▸ YOUR INSTRUCTIONS:
Transcribe every record exactly as it appears.

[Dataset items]
-=-=-

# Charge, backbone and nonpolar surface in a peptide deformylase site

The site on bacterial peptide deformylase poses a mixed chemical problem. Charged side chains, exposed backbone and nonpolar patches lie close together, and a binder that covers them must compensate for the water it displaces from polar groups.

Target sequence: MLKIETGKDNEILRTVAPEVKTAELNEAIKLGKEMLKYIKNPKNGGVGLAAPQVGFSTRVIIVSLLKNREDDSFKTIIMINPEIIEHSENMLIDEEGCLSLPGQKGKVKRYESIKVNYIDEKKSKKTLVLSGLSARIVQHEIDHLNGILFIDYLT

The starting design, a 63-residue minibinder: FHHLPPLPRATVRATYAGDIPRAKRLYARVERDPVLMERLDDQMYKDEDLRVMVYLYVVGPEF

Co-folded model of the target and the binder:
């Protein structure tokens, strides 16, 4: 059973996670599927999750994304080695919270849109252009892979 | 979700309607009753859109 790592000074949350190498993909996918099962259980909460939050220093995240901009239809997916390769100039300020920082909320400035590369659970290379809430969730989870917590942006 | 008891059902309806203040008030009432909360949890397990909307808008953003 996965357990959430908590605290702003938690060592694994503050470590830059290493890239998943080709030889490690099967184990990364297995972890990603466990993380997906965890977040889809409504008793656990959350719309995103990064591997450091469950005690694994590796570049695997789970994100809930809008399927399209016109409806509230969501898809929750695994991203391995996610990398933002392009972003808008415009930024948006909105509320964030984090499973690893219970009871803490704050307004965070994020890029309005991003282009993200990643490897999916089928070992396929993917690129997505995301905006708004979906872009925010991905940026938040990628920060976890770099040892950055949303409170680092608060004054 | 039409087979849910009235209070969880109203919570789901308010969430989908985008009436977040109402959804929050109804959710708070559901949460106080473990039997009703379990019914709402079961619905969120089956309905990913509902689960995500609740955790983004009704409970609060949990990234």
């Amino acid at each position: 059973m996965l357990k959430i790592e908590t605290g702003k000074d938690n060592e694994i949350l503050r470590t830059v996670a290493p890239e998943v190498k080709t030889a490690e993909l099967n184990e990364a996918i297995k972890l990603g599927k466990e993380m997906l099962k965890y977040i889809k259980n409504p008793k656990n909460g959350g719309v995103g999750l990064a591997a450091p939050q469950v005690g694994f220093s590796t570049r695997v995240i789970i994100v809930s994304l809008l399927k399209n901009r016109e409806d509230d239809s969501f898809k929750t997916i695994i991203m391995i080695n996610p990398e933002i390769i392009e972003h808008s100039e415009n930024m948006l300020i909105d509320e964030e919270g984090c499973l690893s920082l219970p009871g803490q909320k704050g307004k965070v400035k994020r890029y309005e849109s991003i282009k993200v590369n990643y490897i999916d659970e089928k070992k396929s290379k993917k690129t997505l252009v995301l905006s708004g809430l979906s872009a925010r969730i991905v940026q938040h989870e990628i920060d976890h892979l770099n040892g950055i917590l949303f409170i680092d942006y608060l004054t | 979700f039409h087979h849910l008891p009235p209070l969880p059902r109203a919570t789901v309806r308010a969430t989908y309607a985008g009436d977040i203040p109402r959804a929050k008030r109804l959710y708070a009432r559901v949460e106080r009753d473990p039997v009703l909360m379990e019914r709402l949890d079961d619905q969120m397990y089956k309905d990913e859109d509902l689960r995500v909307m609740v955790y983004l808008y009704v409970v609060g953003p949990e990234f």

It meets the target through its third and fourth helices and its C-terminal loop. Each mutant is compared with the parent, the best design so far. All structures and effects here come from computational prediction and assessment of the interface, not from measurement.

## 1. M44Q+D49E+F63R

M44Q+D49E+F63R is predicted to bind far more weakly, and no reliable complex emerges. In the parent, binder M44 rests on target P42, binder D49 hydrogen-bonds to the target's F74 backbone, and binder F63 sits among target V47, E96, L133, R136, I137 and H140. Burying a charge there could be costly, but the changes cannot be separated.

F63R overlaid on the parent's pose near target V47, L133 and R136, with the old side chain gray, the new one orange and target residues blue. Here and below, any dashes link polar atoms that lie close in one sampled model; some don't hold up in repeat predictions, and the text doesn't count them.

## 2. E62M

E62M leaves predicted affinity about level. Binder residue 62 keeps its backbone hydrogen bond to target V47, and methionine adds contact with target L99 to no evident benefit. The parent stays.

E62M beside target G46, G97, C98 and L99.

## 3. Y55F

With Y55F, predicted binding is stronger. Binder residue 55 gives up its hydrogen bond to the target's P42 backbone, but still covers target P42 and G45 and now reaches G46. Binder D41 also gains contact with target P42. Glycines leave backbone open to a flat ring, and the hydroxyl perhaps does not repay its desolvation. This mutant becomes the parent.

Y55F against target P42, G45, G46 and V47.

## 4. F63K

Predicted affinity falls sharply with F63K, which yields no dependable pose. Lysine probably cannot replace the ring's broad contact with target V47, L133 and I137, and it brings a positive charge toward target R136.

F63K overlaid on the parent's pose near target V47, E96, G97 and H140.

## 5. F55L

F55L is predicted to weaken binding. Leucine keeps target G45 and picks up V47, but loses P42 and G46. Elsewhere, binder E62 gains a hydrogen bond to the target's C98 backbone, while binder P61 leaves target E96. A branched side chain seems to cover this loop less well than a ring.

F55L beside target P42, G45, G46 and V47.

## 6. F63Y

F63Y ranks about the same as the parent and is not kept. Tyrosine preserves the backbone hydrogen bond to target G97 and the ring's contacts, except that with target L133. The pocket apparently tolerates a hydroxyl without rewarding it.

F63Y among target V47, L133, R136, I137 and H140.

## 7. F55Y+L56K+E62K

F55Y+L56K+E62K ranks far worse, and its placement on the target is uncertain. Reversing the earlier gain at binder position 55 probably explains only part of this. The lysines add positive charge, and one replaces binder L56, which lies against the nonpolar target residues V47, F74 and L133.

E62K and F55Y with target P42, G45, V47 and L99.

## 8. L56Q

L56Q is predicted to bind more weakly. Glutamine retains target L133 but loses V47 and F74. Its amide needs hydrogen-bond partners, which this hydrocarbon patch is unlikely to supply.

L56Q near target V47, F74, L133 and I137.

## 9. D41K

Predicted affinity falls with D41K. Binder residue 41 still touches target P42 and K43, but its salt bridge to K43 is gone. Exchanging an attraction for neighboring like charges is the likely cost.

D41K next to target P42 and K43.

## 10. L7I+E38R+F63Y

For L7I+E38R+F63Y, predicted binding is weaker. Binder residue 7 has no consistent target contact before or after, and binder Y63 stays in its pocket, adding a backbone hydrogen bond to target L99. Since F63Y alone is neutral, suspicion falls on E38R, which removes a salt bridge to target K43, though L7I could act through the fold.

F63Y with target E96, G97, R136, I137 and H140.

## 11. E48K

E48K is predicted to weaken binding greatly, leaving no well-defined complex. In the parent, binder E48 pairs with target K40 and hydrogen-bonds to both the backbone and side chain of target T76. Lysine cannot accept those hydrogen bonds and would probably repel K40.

-=-=-

▸ EXERCISE RESPONSE:
# Charge, backbone and nonpolar surface in a peptide deformylase site

The site on bacterial peptide deformylase poses a mixed chemical problem. Charged side chains, exposed backbone and nonpolar patches lie close together, and a binder that covers them must compensate for the water it displaces from polar groups.

Target sequence: MLKIETGKDNEILRTVAPEVKTAELNEAIKLGKEMLKYIKNPKNGGVGLAAPQVGFSTRVIIVSLLKNREDDSFKTIIMINPEIIEHSENMLIDEEGCLSLPGQKGKVKRYESIKVNYIDEKKSKKTLVLSGLSARIVQHEIDHLNGILFIDYLT

The starting design, a 63-residue minibinder: FHHLPPLPRATVRATYAGDIPRAKRLYARVERDPVLMERLDDQMYKDEDLRVMVYLYVVGPEF

Co-folded model of the target and the binder:
């Protein structure tokens, strides 16, 4: 059973996670599927999750994304080695919270849109252009892979 | 979700309607009753859109 790592000074949350190498993909996918099962259980909460939050220093995240901009239809997916390769100039300020920082909320400035590369659970290379809430969730989870917590942006 | 008891059902309806203040008030009432909360949890397990909307808008953003 996965357990959430908590605290702003938690060592694994503050470590830059290493890239998943080709030889490690099967184990990364297995972890990603466990993380997906965890977040889809409504008793656990959350719309995103990064591997450091469950005690694994590796570049695997789970994100809930809008399927399209016109409806509230969501898809929750695994991203391995996610990398933002392009972003808008415009930024948006909105509320964030984090499973690893219970009871803490704050307004965070994020890029309005991003282009993200990643490897999916089928070992396929993917690129997505995301905006708004979906872009925010991905940026938040990628920060976890770099040892950055949303409170680092608060004054 | 039409087979849910009235209070969880109203919570789901308010969430989908985008009436977040109402959804929050109804959710708070559901949460106080473990039997009703379990019914709402079961619905969120089956309905990913509902689960995500609740955790983004009704409970609060949990990234």
């Amino acid at each position: 059973m996965l357990k959430i790592e908590t605290g702003k000074d938690n060592e694994i949350l503050r470590t830059v996670a290493p890239e998943v190498k080709t030889a490690e993909l099967n184990e990364a996918i297995k972890l990603g599927k466990e993380m997906l099962k965890y977040i889809k259980n409504p008793k656990n909460g959350g719309v995103g999750l990064a591997a450091p939050q469950v005690g694994f220093s590796t570049r695997v995240i789970i994100v809930s994304l809008l399927k399209n901009r016109e409806d509230d239809s969501f898809k929750t997916i695994i991203m391995i080695n996610p990398e933002i390769i392009e972003h808008s100039e415009n930024m948006l300020i909105d509320e964030e919270g984090c499973l690893s920082l219970p009871g803490q909320k704050g307004k965070v400035k994020r890029y309005e849109s991003i282009k993200v590369n990643y490897i999916d659970e089928k070992k396929s290379k993917k690129t997505l252009v995301l905006s708004g809430l979906s872009a925010r969730i991905v940026q938040h989870e990628i920060d976890h892979l770099n040892g950055i917590l949303f409170i680092d942006y608060l004054t | 979700f039409h087979h849910l008891p009235p209070l969880p059902r109203a919570t789901v309806r308010a969430t989908y309607a985008g009436d977040i203040p109402r959804a929050k008030r109804l959710y708070a009432r559901v949460e106080r009753d473990p039997v009703l909360m379990e019914r709402l949890d079961d619905q969120m397990y089956k309905d990913e859109d509902l689960r995500v909307m609740v955790y983004l808008y009704v409970v609060g953003p949990e990234f």

It meets the target through its third and fourth helices and its C-terminal loop. Each mutant is compared with the parent, the best design so far. All structures and effects here come from computational prediction and assessment of the interface, not from measurement.

## 1. M44Q+D49E+F63R

M44Q+D49E+F63R is predicted to bind far more weakly, and no reliable complex emerges. In the parent, binder M44 rests on target P42, binder D49 hydrogen-bonds to the target's F74 backbone, and binder F63 sits among target V47, E96, L133, R136, I137 and H140. Burying a charge there could be costly, but the changes cannot be separated.

F63R overlaid on the parent's pose near target V47, L133 and R136, with the old side chain gray, the new one orange and target residues blue. Here and below, any dashes link polar atoms that lie close in one sampled model; some don't hold up in repeat predictions, and the text doesn't count them.

## 2. E62M

E62M leaves predicted affinity about level. Binder residue 62 keeps its backbone hydrogen bond to target V47, and methionine adds contact with target L99 to no evident benefit. The parent stays.

E62M beside target G46, G97, C98 and L99.

## 3. Y55F

With Y55F, predicted binding is stronger. Binder residue 55 gives up its hydrogen bond to the target's P42 backbone, but still covers target P42 and G45 and now reaches G46. Binder D41 also gains contact with target P42. Glycines leave backbone open to a flat ring, and the hydroxyl perhaps does not repay its desolvation. This mutant becomes the parent.

Y55F against target P42, G45, G46 and V47.

## 4. F63K

Predicted affinity falls sharply with F63K, which yields no dependable pose. Lysine probably cannot replace the ring's broad contact with target V47, L133 and I137, and it brings a positive charge toward target R136.

F63K overlaid on the parent's pose near target V47, E96, G97 and H140.

## 5. F55L

F55L is predicted to weaken binding. Leucine keeps target G45 and picks up V47, but loses P42 and G46. Elsewhere, binder E62 gains a hydrogen bond to the target's C98 backbone, while binder P61 leaves target E96. A branched side chain seems to cover this loop less well than a ring.

F55L beside target P42, G45, G46 and V47.

## 6. F63Y

F63Y ranks about the same as the parent and is not kept. Tyrosine preserves the backbone hydrogen bond to target G97 and the ring's contacts, except that with target L133. The pocket apparently tolerates a hydroxyl without rewarding it.

F63Y among target V47, L133, R136, I137 and H140.

## 7. F55Y+L56K+E62K

F55Y+L56K+E62K ranks far worse, and its placement on the target is uncertain. Reversing the earlier gain at binder position 55 probably explains only part of this. The lysines add positive charge, and one replaces binder L56, which lies against the nonpolar target residues V47, F74 and L133.

E62K and F55Y with target P42, G45, V47 and L99.

## 8. L56Q

L56Q is predicted to bind more weakly. Glutamine retains target L133 but loses V47 and F74. Its amide needs hydrogen-bond partners, which this hydrocarbon patch is unlikely to supply.

L56Q near target V47, F74, L133 and I137.

## 9. D41K

Predicted affinity falls with D41K. Binder residue 41 still touches target P42 and K43, but its salt bridge to K43 is gone. Exchanging an attraction for neighboring like charges is the likely cost.

D41K next to target P42 and K43.

## 10. L7I+E38R+F63Y

For L7I+E38R+F63Y, predicted binding is weaker. Binder residue 7 has no consistent target contact before or after, and binder Y63 stays in its pocket, adding a backbone hydrogen bond to target L99. Since F63Y alone is neutral, suspicion falls on E38R, which removes a salt bridge to target K43, though L7I could act through the fold.

F63Y with target E96, G97, R136, I137 and H140.

## 11. E48K

E48K is predicted to weaken binding greatly, leaving no well-defined complex. In the parent, binder E48 pairs with target K40 and hydrogen-bonds to both the backbone and side chain of target T76. Lysine cannot accept those hydrogen bonds and would probably repel K40.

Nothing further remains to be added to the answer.